Freshwater diversity is declining at an alarming rate worldwide, and climate change is a key driver. However, attributing biological shifts solely to climate warming remains challenging because of confounding anthropogenic stressors. Peatbogs, being highly conserved, strictly protected, and minimally disturbed, offer a unique study system to isolate climate effects. We compared odonate assemblages in 27 Central European raised and transitional bogs between two sets of standardized surveys approximately 20 years apart (1998-2006 and 2020-2024). During this period, the mean annual air temperature has increased by 1.23°C. We tracked species richness, composition, taxonomic diversity, and functional traits (thermal tolerance, conservation value indicators, and selected morphological and life-history traits) and also examined phylogenetic patterns of species turnover. Although species richness remained stable, assemblage composition shifted markedly from cold-adapted, vulnerable bog specialists toward warm-adapted habitat generalists with lower conservation value. Notably, Ponto-Mediterranean species and those with a lower upper elevational limit increased their occupancy. Although the phylogenetic signal across the evolutionary tree of odonates was low, implying that the responses of the species to climate change were independent of their phylogenetic position, we revealed frequent genus-level replacements. These findings reinforce the position of odonates as a model group for detecting climate-driven changes in freshwater communities. Our study has revealed that climate warming alone can trigger profound reorganization of insect communities in inherently stable peatbog habitats. Specific traits linked to vulnerability (e.g., thermal index, red list status) and specialization proved to be promising predictors of future shifts in odonatofauna of temperate peatlands. The pronounced changes documented here may precede irreversible transformations of these unique ecosystems, highlighting the urgency of monitoring bog habitats and maintaining their stability under ongoing global change.

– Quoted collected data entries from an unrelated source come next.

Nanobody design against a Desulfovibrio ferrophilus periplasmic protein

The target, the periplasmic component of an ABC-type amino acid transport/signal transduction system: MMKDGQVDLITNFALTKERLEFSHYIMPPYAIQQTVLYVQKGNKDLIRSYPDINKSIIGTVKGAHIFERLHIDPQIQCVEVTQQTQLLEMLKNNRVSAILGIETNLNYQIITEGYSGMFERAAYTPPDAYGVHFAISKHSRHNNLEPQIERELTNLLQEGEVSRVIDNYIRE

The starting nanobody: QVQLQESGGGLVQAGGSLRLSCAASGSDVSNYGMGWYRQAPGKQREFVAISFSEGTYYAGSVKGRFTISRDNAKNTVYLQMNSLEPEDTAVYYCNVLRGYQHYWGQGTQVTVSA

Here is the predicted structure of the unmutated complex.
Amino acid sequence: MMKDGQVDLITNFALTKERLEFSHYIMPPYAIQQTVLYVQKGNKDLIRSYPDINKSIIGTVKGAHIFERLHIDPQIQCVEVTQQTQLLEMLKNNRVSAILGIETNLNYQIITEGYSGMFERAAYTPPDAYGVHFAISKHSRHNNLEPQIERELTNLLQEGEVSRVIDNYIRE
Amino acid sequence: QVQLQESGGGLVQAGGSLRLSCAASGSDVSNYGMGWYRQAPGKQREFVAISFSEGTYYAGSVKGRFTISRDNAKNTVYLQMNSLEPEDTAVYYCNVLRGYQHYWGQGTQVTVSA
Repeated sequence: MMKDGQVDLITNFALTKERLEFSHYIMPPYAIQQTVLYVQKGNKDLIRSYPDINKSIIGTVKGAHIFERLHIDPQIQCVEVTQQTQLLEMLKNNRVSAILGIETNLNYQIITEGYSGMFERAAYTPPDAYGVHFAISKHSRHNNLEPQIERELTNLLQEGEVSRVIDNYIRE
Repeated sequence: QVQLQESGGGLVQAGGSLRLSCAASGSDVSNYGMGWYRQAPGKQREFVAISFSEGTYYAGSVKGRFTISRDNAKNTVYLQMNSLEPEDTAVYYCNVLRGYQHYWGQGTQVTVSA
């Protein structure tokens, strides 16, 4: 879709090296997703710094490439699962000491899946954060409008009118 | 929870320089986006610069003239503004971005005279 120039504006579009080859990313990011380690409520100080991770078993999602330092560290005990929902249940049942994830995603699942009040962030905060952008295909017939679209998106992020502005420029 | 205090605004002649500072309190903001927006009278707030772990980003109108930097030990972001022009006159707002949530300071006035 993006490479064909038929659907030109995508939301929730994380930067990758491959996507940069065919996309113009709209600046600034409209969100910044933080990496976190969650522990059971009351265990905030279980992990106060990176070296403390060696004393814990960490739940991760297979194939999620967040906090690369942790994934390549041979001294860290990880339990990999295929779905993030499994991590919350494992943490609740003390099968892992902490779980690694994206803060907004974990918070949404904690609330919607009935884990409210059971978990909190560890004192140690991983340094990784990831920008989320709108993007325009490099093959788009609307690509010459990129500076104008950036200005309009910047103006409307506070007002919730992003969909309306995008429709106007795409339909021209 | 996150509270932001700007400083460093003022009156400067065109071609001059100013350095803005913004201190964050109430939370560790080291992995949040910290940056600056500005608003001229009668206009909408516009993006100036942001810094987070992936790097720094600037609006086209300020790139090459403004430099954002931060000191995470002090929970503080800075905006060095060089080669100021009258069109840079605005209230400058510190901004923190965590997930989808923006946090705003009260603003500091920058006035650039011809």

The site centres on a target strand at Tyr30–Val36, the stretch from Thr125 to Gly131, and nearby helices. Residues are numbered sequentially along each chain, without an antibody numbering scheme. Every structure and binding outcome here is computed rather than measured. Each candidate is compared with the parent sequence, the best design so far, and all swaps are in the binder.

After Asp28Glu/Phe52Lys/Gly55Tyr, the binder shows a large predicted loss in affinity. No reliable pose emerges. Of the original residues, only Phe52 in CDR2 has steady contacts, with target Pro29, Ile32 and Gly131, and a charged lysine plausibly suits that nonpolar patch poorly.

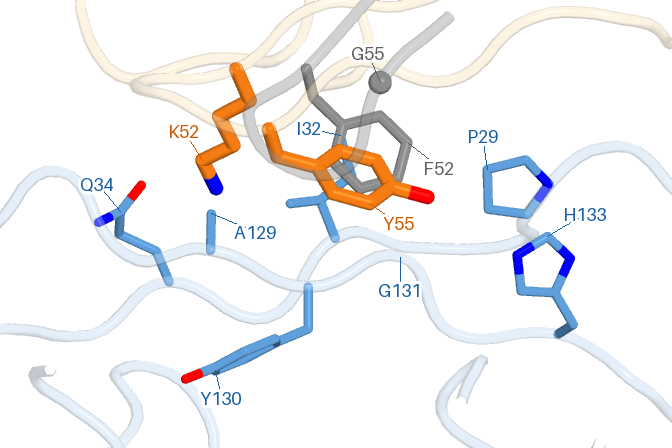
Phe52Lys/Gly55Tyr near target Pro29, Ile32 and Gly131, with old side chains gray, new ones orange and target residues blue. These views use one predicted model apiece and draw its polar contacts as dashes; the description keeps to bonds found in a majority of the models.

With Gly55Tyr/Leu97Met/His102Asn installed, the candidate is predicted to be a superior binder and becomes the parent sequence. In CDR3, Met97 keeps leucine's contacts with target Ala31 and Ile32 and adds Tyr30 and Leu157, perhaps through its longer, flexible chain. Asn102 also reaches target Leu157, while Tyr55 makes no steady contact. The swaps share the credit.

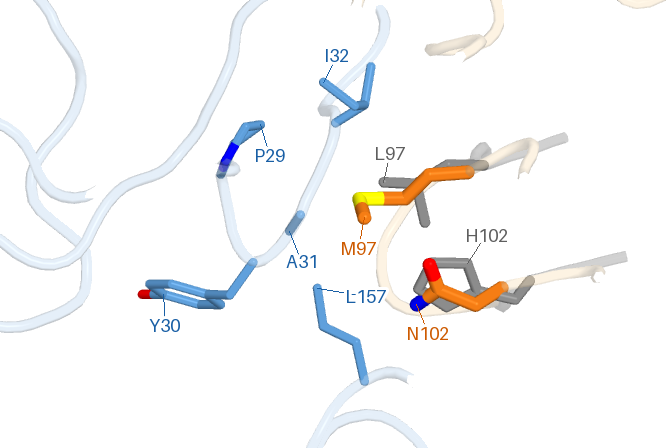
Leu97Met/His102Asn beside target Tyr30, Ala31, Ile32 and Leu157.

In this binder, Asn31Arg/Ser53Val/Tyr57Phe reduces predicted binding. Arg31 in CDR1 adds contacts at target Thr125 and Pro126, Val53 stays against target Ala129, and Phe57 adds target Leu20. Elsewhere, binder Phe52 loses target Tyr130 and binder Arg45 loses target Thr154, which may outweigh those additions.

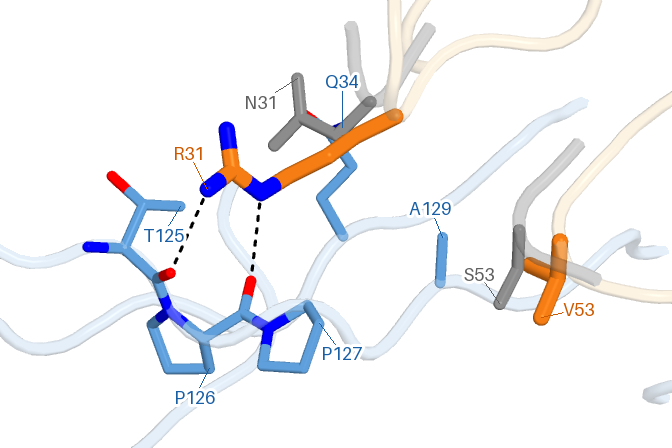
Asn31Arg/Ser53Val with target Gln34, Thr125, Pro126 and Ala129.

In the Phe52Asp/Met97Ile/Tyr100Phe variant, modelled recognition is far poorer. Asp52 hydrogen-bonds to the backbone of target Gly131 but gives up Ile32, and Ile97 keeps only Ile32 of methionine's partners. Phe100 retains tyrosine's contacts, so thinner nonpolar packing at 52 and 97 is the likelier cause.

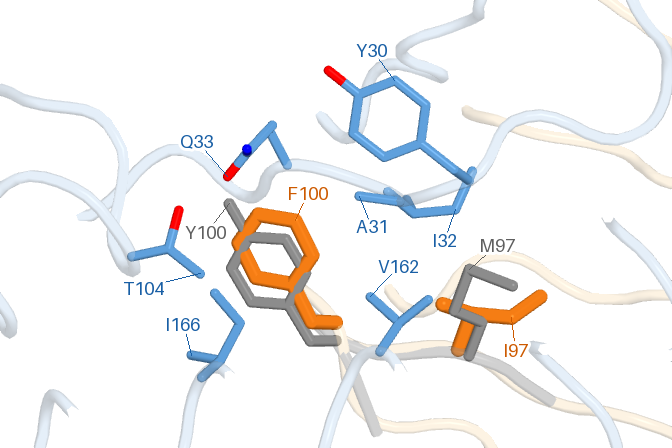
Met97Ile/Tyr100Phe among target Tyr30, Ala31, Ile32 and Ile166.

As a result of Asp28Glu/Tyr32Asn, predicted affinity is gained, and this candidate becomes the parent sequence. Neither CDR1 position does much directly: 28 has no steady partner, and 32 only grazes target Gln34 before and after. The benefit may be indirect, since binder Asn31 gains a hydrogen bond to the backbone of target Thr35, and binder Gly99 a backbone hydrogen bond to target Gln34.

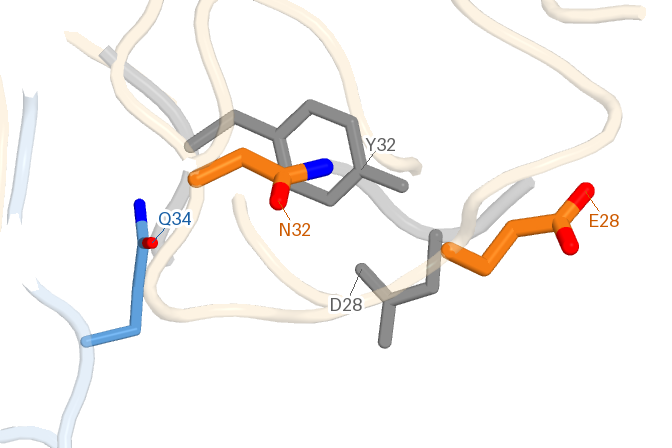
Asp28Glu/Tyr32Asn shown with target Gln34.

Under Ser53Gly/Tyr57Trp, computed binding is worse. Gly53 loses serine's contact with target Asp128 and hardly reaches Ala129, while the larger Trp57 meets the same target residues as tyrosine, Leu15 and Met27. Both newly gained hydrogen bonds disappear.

全球范围内淡水生物多样性正以惊人的速度下降,气候变化是一个关键驱动因素。然而,由于混杂的人为压力源,将生物变化完全归因于气候变暖仍然具有挑战性。泥炭沼泽受到高度保护,干扰极小,提供了一个独特的研究系统来分离气候影响。我们比较了中欧27个高地泥炭沼泽和过渡性泥炭沼泽在两组标准化调查中的蜻蜓目昆虫群落,这两组调查相隔约20年(1998 - 2006年和2020 - 2024年)。在此期间,年平均气温上升了1.23°C。我们追踪了物种丰富度、组成、分类多样性和功能性状(耐热性、保护价值指标以及选定的形态和生活史性状),还研究了物种更替的系统发育模式。尽管物种丰富度保持稳定,但群落组成显著从适应寒冷的、易受影响的泥炭沼泽特有物种转向适应温暖的、保护价值较低的栖息地广布物种。值得注意的是, Pont - 地中海物种和海拔上限较低的物种增加了它们的占有率。尽管蜻蜓目的进化树上的系统发育信号较低,这意味着物种对气候变化的反应与其系统发育位置无关,但我们发现了频繁的属级替代。这些发现强化了蜻蜓目昆虫作为检测淡水群落中气候驱动变化的模型类群的地位。我们的研究表明,仅气候变暖就能在本质上稳定的泥炭沼泽栖息地引发昆虫群落的深刻重组。与脆弱性相关的特定性状(如热指数、红色名录状态)和特有性被证明是温带泥炭地蜻蜓目动物未来变化的有前景的预测指标。这里记录的显著变化可能先于这些独特生态系统的不可逆转转变,凸显了监测泥炭沼泽栖息地并在持续的全球变化下维持其稳定性的紧迫性。